Di samping 3 struktur kelas yang diungkapkan tersebut, terdapat pula 2 struktur yang lain, yaitu tugas dan tujuan. Struktur tugas mengacu pada pada 2 hal, cara pengorganisasian pembelajaran dan jenis kegiatan yang dilakukan oleh siswa didalam kelas. Struktur tujuan suatu pembelajaran adalah jumlah saling ketergantungan yang dibutuhkan siswa dalam mengerjakan tugas-tugas mereka.

Dalam struktur individualistik, para siswa mengatakan “me alone” dan merasakan tidak memiliki ketergantungan pada siswa lain dalam rangka mencapai tujuan. Dalam struktur tujuan kompetitif, siswa mengatakan “me instead of you”. Dalam mencapai tujuan kompetitif, siswa lebih didorong oleh keinginan bersaing. Dalam pembeajaran kompetitif, siswa dapat mencapai suatu tujuan jika siswa lain tidak mencapai tujuan tersebut (Arends, 1998; Bennert et al., 1991; Qin &johson, 1995)

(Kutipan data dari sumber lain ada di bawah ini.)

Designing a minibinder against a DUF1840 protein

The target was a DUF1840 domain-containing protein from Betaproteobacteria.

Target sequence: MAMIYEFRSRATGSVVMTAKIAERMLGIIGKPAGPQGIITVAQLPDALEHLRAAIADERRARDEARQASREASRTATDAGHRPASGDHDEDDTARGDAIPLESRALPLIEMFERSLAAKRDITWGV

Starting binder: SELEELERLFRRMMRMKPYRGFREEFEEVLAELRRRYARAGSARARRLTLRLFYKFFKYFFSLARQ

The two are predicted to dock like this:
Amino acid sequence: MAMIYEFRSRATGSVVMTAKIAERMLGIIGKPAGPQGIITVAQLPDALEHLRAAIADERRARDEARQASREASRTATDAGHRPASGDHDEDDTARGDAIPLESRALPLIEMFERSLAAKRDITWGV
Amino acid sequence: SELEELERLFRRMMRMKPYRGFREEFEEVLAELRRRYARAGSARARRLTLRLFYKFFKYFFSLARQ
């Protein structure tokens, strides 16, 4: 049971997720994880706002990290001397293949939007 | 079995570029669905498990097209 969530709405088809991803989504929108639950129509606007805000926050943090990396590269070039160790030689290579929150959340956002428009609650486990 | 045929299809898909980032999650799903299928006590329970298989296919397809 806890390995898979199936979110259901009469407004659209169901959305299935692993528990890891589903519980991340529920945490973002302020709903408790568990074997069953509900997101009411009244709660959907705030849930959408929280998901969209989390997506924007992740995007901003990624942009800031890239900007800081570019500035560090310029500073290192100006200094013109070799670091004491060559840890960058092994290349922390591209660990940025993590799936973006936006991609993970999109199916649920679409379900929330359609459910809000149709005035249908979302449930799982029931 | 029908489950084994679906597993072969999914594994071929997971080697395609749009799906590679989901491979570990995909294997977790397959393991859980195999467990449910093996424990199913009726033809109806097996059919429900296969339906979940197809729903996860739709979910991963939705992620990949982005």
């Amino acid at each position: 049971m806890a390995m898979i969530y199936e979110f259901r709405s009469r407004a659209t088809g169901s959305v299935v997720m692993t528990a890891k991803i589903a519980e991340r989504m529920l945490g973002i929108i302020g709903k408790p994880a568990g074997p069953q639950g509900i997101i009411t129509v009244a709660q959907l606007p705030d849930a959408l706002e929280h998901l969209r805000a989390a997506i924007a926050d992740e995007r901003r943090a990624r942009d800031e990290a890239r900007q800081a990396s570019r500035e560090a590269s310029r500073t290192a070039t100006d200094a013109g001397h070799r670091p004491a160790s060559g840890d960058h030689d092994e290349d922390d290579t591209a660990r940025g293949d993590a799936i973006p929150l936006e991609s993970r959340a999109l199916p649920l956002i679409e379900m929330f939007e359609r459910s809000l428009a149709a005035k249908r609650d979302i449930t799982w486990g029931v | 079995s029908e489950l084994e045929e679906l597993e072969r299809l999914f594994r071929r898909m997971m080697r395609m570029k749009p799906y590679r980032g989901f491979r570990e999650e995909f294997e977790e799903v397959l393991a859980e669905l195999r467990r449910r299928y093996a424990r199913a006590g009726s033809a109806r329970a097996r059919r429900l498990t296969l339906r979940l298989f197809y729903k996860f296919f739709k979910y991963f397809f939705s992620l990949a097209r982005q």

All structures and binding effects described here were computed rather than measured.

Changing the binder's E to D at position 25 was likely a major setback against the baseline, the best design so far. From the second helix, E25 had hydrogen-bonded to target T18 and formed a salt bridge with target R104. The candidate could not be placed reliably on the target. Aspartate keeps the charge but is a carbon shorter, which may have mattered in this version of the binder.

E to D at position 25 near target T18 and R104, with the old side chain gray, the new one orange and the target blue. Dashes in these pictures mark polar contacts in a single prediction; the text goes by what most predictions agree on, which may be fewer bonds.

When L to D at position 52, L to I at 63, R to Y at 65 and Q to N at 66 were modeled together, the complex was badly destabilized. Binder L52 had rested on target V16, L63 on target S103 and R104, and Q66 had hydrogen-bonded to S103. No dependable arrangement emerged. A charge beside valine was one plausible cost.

Struktur tujuan kolaboratif dicirikan oleh jumlah saling ketergantungan yang begitu besar antar siswa dalam kelompok. Dalam pembelajaran kolaboratif, siswa mengatakan “we as well as you”, dan siswa akan mencapai tujuan hanya jika siswa lain dalam kelompok yang sama dapat mencapai tujuan mereka bersama (Arends, 1998; Heinich et al., 2002; Slavin, 1995; Qin & Johson, 1995).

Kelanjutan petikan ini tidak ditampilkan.